Third, the meter scale human activity variation is hard to be obtained from either sparse seismic stations or mobility data due to incomplete data acquisition, location accuracy, and privacy issues. In contrast, DAS could provide a high spatial resolution map of seismic noise variation, which can distinguish different human activity variation patterns between the main campus and agricultural area, and further identify dominant noise sources on different streets within each area. For instance, the significant noise reduction, almost 90% in the frequency band 1-50 Hz, on the main campus is attributed to few local concentrated human activities (including footsteps and road traffic) due to the required stay-at-home order in State College PA. Seismic noise in less busy areas (AG areas) remains relatively stable. In the local noise reduction zone (main campus), we could distinguish footsteps, single passing vehicles, and high-frequency industrial noise associated with construction activities (Figure 3).
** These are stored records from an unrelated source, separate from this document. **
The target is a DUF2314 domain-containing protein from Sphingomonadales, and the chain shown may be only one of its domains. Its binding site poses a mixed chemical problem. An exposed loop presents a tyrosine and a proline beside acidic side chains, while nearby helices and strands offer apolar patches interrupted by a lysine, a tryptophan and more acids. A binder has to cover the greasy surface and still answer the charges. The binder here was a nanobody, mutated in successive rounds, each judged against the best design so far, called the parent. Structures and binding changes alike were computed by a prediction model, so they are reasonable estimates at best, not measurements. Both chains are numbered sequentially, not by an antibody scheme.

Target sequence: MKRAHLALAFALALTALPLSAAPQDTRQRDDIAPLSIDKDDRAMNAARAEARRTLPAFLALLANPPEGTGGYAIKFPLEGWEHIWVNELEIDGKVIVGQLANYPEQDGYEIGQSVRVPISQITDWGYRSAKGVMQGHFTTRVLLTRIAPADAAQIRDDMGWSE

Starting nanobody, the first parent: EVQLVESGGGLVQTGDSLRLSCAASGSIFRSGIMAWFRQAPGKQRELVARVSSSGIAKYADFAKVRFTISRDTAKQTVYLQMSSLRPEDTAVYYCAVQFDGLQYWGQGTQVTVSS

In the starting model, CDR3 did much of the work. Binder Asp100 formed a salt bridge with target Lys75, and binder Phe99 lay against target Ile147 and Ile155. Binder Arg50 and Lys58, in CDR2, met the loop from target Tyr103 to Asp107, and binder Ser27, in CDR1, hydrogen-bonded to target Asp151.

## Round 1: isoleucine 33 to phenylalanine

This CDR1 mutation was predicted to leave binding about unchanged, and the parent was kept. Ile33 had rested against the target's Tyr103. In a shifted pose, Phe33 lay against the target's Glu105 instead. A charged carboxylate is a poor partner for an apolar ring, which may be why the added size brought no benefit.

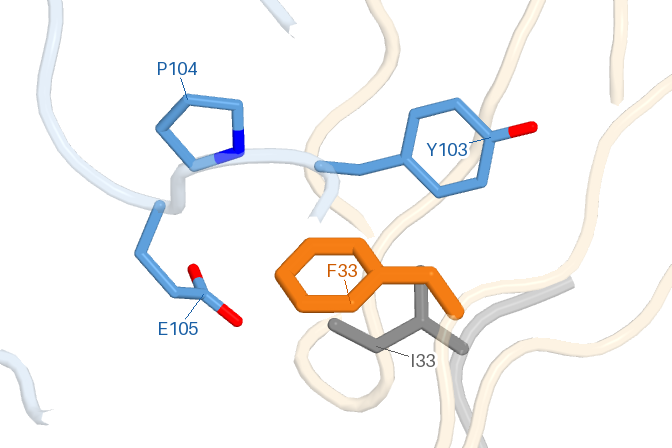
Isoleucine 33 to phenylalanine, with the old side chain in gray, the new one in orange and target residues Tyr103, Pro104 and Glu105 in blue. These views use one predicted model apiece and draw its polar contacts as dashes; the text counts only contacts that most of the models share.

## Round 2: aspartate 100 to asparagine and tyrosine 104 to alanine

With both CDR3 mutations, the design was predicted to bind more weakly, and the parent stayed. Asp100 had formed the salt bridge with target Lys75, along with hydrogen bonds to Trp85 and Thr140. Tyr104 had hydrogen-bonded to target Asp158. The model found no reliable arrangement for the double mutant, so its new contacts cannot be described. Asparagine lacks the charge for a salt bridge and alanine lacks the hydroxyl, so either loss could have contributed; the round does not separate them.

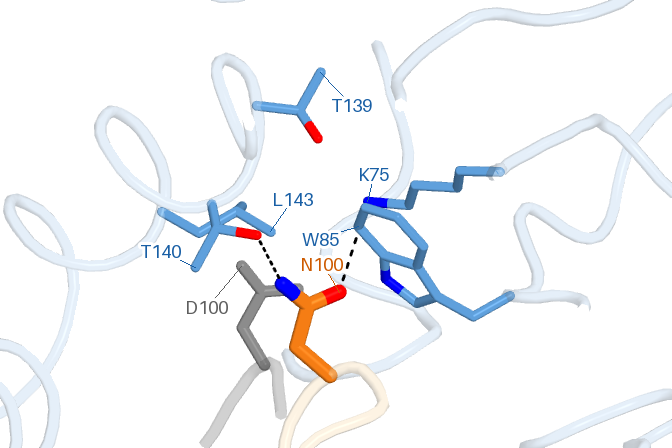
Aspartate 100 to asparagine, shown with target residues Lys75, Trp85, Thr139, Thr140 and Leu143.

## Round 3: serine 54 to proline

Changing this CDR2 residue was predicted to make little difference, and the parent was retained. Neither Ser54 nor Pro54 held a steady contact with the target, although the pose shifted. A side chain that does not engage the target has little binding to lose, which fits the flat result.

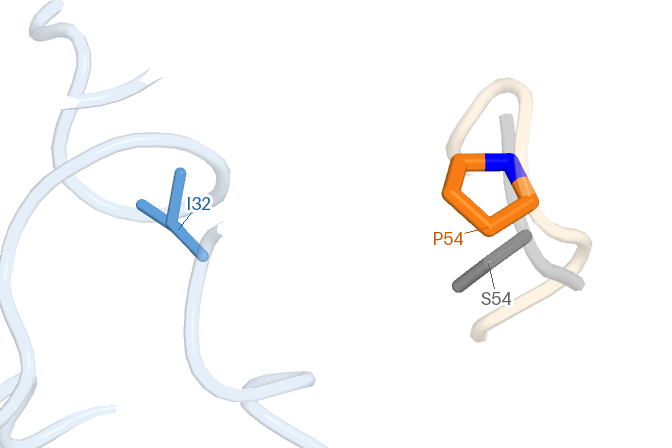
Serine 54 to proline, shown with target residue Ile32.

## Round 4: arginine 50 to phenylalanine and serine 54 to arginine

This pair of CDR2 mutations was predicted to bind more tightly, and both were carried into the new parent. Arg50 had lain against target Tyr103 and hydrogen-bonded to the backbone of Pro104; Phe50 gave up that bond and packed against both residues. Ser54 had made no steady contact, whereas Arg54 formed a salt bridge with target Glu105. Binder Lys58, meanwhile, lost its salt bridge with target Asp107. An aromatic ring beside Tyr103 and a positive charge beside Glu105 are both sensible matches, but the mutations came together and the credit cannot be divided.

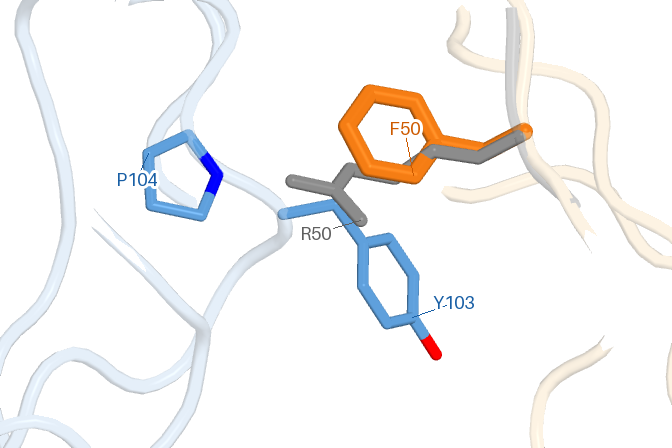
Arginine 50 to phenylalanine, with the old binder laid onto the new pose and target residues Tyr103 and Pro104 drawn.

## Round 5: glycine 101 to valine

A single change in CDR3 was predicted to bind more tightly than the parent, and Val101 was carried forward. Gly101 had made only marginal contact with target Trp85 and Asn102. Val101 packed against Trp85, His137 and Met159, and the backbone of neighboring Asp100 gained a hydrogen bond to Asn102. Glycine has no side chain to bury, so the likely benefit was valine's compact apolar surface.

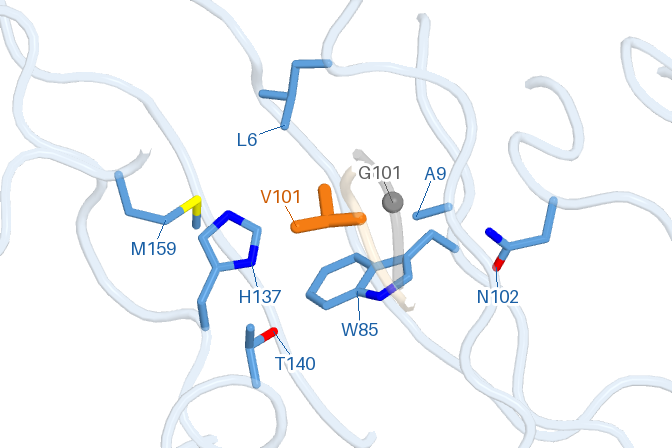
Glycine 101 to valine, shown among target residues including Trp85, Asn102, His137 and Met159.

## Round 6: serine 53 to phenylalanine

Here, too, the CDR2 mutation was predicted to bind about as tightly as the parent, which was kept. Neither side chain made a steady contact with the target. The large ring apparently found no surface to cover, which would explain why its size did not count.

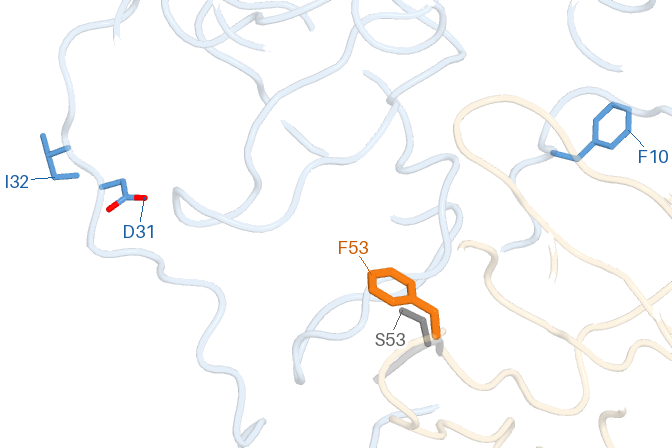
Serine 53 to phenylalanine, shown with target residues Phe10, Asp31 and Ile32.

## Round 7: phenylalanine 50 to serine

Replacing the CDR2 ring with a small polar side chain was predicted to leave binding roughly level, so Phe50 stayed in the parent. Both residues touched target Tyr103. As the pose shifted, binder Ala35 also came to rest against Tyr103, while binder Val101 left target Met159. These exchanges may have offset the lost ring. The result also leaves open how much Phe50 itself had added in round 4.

The spatial noise variation provides detailed information on population mobility dynamic in urban areas, demonstrating that the lockdown measurements have a significant impact on certain populated areas (e.g., universities) during the COVID-19 pandemic.
Finally, a linear correlation between mobility change and seismic noise change implies that high-resolution DAS seismic noise data could further serve as an additional and innovative approach for evaluating the impact of the COVID-19 measures in populated areas related to industrial, educational, and other activities. DAS data contain non-personalized information and enable urban monitoring use patterns, which protects the privacy of individuals compared to cell phone location-tracking data (Lindsey and Martin, 2021). This suggests the benefits of using city infrastructure fiber-optic cables over the mobility data to monitor and quantify human activity in a city (e.g., estimation of people’s movement and the number of vehicles) with high spatiotemporal resolution.
In summary, our results show key connections between the progressive COVID-19 measures and spatiotemporal seismic noise changes using a dense fiber array at the city scale, which helps estimate whether and how communities respond to county-level policies. Our research shows that seismic noise recorded by infrastructure DAS fiber networks could potentially help policymakers to evaluate the compliance of the population following state-mandated mobility restrictions, which in-turn could optimize the restriction policies in the future pandemic. Looking forward, fiber-optic arrays using existing telecommunication fiber networks make seismic monitoring more cost-effective and practical than other types of seismic sensors in urban areas.